▶ [REQUIRED WORK] An exact copy of the entries is needed, with every picture left out.

▶ [STUDY MATERIAL]
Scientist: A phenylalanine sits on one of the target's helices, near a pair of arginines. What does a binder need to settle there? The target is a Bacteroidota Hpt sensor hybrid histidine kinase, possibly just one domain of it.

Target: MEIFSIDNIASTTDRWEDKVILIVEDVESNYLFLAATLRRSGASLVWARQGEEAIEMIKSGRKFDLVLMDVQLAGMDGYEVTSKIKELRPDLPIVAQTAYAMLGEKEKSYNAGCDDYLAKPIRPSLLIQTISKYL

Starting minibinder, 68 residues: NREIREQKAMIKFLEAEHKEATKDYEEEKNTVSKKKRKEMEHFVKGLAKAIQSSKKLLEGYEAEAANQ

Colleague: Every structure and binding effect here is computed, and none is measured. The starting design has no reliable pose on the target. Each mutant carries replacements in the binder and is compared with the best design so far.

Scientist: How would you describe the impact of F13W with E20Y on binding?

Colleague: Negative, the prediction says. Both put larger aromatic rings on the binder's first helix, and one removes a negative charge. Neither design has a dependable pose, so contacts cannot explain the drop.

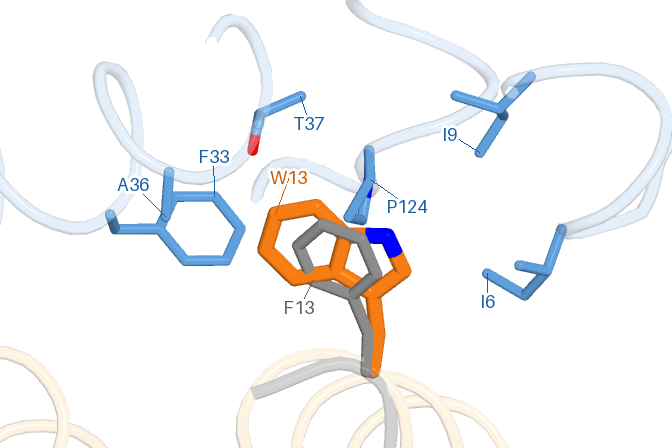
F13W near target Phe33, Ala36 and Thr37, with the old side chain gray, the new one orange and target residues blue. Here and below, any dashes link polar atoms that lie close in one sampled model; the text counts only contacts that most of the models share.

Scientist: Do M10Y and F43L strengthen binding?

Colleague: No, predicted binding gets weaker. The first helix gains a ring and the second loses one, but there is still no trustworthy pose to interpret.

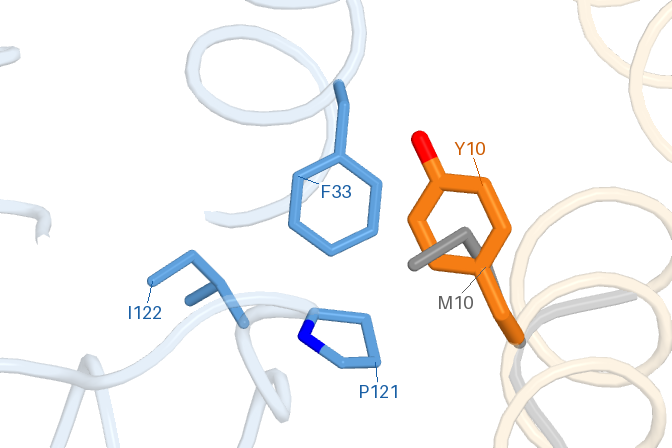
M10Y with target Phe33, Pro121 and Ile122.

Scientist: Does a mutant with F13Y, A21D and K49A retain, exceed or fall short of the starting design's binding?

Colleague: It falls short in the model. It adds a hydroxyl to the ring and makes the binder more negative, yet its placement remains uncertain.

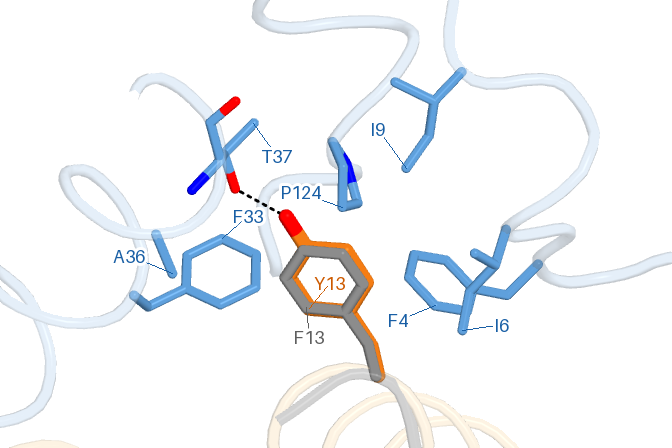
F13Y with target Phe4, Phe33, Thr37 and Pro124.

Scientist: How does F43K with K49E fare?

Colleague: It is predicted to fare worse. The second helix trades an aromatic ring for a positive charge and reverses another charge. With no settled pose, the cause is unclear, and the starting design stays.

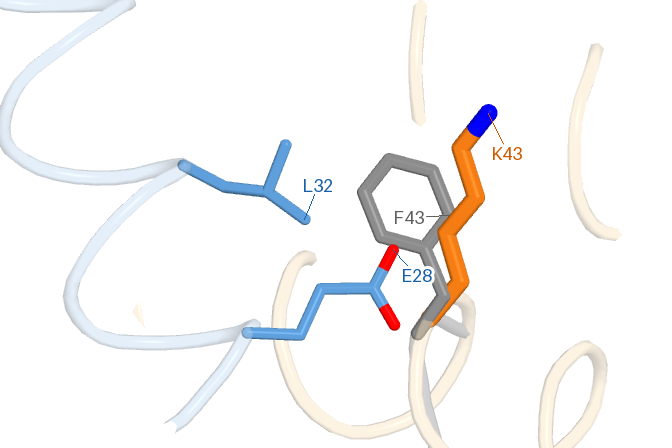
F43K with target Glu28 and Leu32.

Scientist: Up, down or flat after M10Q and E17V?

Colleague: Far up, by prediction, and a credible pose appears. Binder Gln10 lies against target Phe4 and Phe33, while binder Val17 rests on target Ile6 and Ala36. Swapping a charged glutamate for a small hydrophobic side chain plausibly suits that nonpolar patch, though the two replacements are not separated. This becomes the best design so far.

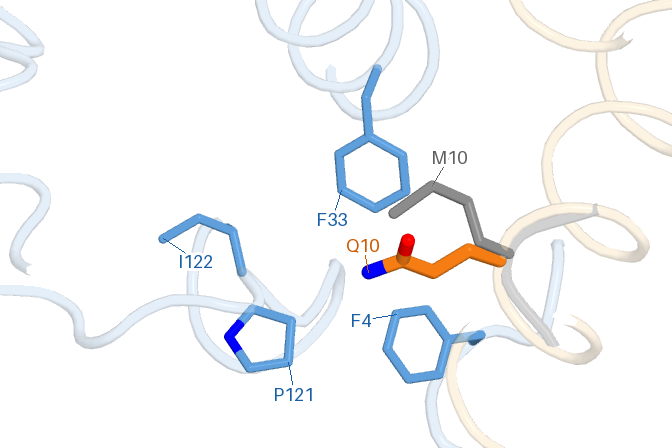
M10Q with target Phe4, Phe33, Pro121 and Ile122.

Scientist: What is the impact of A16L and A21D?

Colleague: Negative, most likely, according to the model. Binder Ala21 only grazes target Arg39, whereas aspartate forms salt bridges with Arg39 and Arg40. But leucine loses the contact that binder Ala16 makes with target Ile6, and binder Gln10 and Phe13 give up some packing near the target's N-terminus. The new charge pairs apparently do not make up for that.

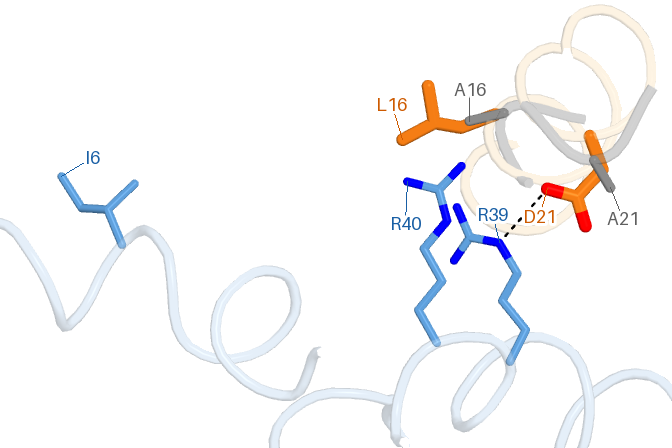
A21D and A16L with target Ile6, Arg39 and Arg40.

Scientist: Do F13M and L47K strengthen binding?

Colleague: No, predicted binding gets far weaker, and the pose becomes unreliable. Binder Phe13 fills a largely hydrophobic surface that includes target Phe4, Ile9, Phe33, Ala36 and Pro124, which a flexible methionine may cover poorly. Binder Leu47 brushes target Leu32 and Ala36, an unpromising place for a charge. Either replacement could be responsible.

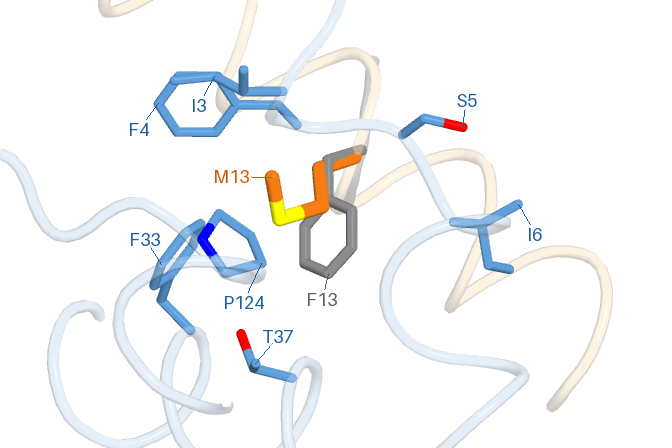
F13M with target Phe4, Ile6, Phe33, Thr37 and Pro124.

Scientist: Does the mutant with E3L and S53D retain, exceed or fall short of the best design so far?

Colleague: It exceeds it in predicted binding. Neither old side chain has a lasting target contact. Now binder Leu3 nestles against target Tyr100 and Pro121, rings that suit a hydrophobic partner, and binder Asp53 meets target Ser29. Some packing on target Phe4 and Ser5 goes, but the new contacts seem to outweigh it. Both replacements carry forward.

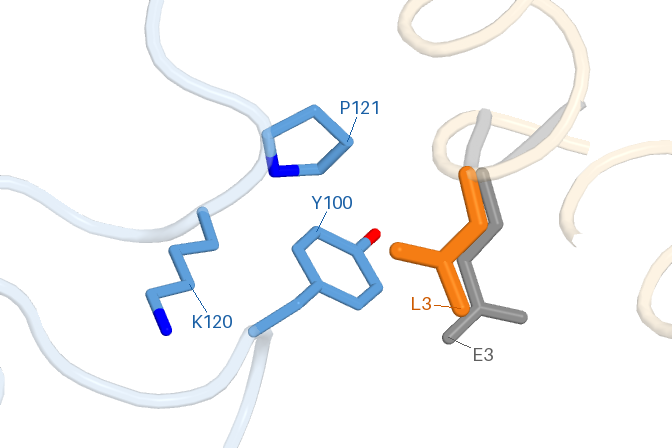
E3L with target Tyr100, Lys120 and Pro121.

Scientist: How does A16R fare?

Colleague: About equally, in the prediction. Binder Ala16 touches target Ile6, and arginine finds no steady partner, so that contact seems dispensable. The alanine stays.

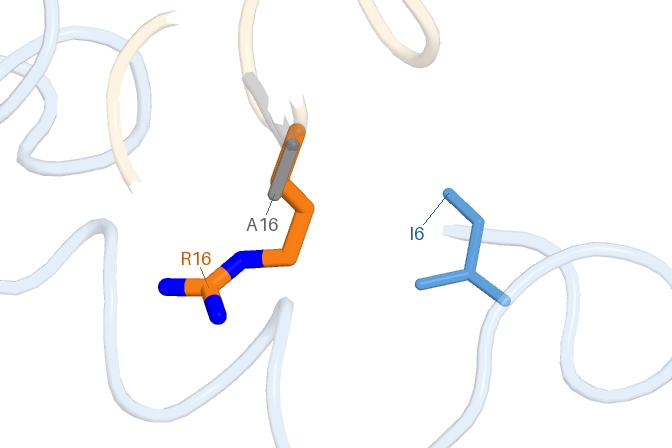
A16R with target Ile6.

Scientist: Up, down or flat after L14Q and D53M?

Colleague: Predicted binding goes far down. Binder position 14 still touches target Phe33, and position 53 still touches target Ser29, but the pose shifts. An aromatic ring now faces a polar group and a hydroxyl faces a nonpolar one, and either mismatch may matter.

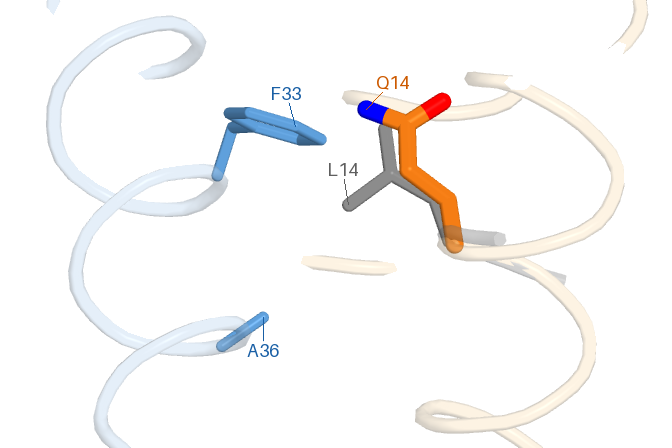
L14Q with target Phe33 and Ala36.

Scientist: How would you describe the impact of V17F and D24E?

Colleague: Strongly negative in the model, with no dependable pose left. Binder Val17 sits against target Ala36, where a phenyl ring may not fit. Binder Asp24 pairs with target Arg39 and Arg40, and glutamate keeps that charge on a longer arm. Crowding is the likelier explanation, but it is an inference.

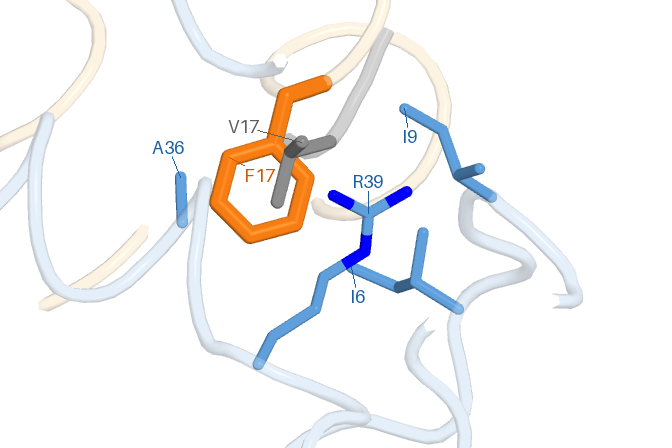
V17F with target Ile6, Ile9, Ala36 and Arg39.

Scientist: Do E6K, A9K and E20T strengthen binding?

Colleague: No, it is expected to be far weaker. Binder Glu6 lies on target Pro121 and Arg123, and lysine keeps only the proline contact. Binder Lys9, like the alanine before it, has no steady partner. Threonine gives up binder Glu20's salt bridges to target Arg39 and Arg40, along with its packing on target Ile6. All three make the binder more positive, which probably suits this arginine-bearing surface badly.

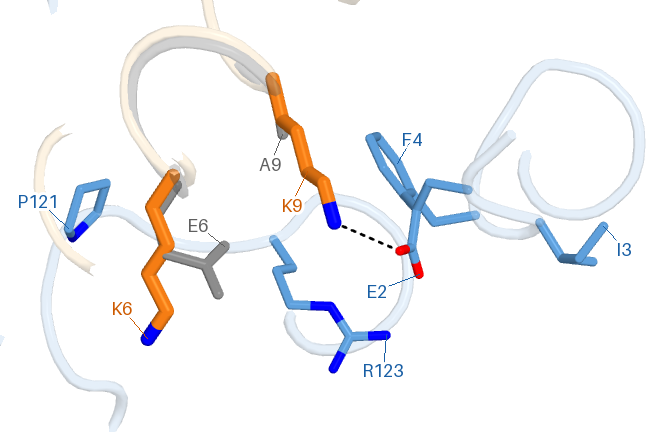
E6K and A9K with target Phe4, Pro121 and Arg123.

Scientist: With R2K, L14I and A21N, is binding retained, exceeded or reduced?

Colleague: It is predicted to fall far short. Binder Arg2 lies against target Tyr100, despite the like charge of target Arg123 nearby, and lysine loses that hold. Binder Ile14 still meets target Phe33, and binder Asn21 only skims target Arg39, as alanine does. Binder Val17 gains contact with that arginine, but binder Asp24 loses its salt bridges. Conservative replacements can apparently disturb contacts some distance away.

▶ [SOLUTION BELOW]
Scientist: A phenylalanine sits on one of the target's helices, near a pair of arginines. What does a binder need to settle there? The target is a Bacteroidota Hpt sensor hybrid histidine kinase, possibly just one domain of it.

Target: MEIFSIDNIASTTDRWEDKVILIVEDVESNYLFLAATLRRSGASLVWARQGEEAIEMIKSGRKFDLVLMDVQLAGMDGYEVTSKIKELRPDLPIVAQTAYAMLGEKEKSYNAGCDDYLAKPIRPSLLIQTISKYL

Starting minibinder, 68 residues: NREIREQKAMIKFLEAEHKEATKDYEEEKNTVSKKKRKEMEHFVKGLAKAIQSSKKLLEGYEAEAANQ

Colleague: Every structure and binding effect here is computed, and none is measured. The starting design has no reliable pose on the target. Each mutant carries replacements in the binder and is compared with the best design so far.

Scientist: How would you describe the impact of F13W with E20Y on binding?

Colleague: Negative, the prediction says. Both put larger aromatic rings on the binder's first helix, and one removes a negative charge. Neither design has a dependable pose, so contacts cannot explain the drop.

F13W near target Phe33, Ala36 and Thr37, with the old side chain gray, the new one orange and target residues blue. Here and below, any dashes link polar atoms that lie close in one sampled model; the text counts only contacts that most of the models share.

Scientist: Do M10Y and F43L strengthen binding?

Colleague: No, predicted binding gets weaker. The first helix gains a ring and the second loses one, but there is still no trustworthy pose to interpret.

M10Y with target Phe33, Pro121 and Ile122.

Scientist: Does a mutant with F13Y, A21D and K49A retain, exceed or fall short of the starting design's binding?

Colleague: It falls short in the model. It adds a hydroxyl to the ring and makes the binder more negative, yet its placement remains uncertain.

F13Y with target Phe4, Phe33, Thr37 and Pro124.

Scientist: How does F43K with K49E fare?

Colleague: It is predicted to fare worse. The second helix trades an aromatic ring for a positive charge and reverses another charge. With no settled pose, the cause is unclear, and the starting design stays.

F43K with target Glu28 and Leu32.

Scientist: Up, down or flat after M10Q and E17V?

Colleague: Far up, by prediction, and a credible pose appears. Binder Gln10 lies against target Phe4 and Phe33, while binder Val17 rests on target Ile6 and Ala36. Swapping a charged glutamate for a small hydrophobic side chain plausibly suits that nonpolar patch, though the two replacements are not separated. This becomes the best design so far.

M10Q with target Phe4, Phe33, Pro121 and Ile122.

Scientist: What is the impact of A16L and A21D?

Colleague: Negative, most likely, according to the model. Binder Ala21 only grazes target Arg39, whereas aspartate forms salt bridges with Arg39 and Arg40. But leucine loses the contact that binder Ala16 makes with target Ile6, and binder Gln10 and Phe13 give up some packing near the target's N-terminus. The new charge pairs apparently do not make up for that.

A21D and A16L with target Ile6, Arg39 and Arg40.

Scientist: Do F13M and L47K strengthen binding?

Colleague: No, predicted binding gets far weaker, and the pose becomes unreliable. Binder Phe13 fills a largely hydrophobic surface that includes target Phe4, Ile9, Phe33, Ala36 and Pro124, which a flexible methionine may cover poorly. Binder Leu47 brushes target Leu32 and Ala36, an unpromising place for a charge. Either replacement could be responsible.

F13M with target Phe4, Ile6, Phe33, Thr37 and Pro124.

Scientist: Does the mutant with E3L and S53D retain, exceed or fall short of the best design so far?

Colleague: It exceeds it in predicted binding. Neither old side chain has a lasting target contact. Now binder Leu3 nestles against target Tyr100 and Pro121, rings that suit a hydrophobic partner, and binder Asp53 meets target Ser29. Some packing on target Phe4 and Ser5 goes, but the new contacts seem to outweigh it. Both replacements carry forward.

E3L with target Tyr100, Lys120 and Pro121.

Scientist: How does A16R fare?

Colleague: About equally, in the prediction. Binder Ala16 touches target Ile6, and arginine finds no steady partner, so that contact seems dispensable. The alanine stays.

A16R with target Ile6.

Scientist: Up, down or flat after L14Q and D53M?

Colleague: Predicted binding goes far down. Binder position 14 still touches target Phe33, and position 53 still touches target Ser29, but the pose shifts. An aromatic ring now faces a polar group and a hydroxyl faces a nonpolar one, and either mismatch may matter.

L14Q with target Phe33 and Ala36.

Scientist: How would you describe the impact of V17F and D24E?

Colleague: Strongly negative in the model, with no dependable pose left. Binder Val17 sits against target Ala36, where a phenyl ring may not fit. Binder Asp24 pairs with target Arg39 and Arg40, and glutamate keeps that charge on a longer arm. Crowding is the likelier explanation, but it is an inference.

V17F with target Ile6, Ile9, Ala36 and Arg39.

Scientist: Do E6K, A9K and E20T strengthen binding?

Colleague: No, it is expected to be far weaker. Binder Glu6 lies on target Pro121 and Arg123, and lysine keeps only the proline contact. Binder Lys9, like the alanine before it, has no steady partner. Threonine gives up binder Glu20's salt bridges to target Arg39 and Arg40, along with its packing on target Ile6. All three make the binder more positive, which probably suits this arginine-bearing surface badly.

E6K and A9K with target Phe4, Pro121 and Arg123.

Scientist: With R2K, L14I and A21N, is binding retained, exceeded or reduced?

Colleague: It is predicted to fall far short. Binder Arg2 lies against target Tyr100, despite the like charge of target Arg123 nearby, and lysine loses that hold. Binder Ile14 still meets target Phe33, and binder Asn21 only skims target Arg39, as alanine does. Binder Val17 gains contact with that arginine, but binder Asp24 loses its salt bridges. Conservative replacements can apparently disturb contacts some distance away.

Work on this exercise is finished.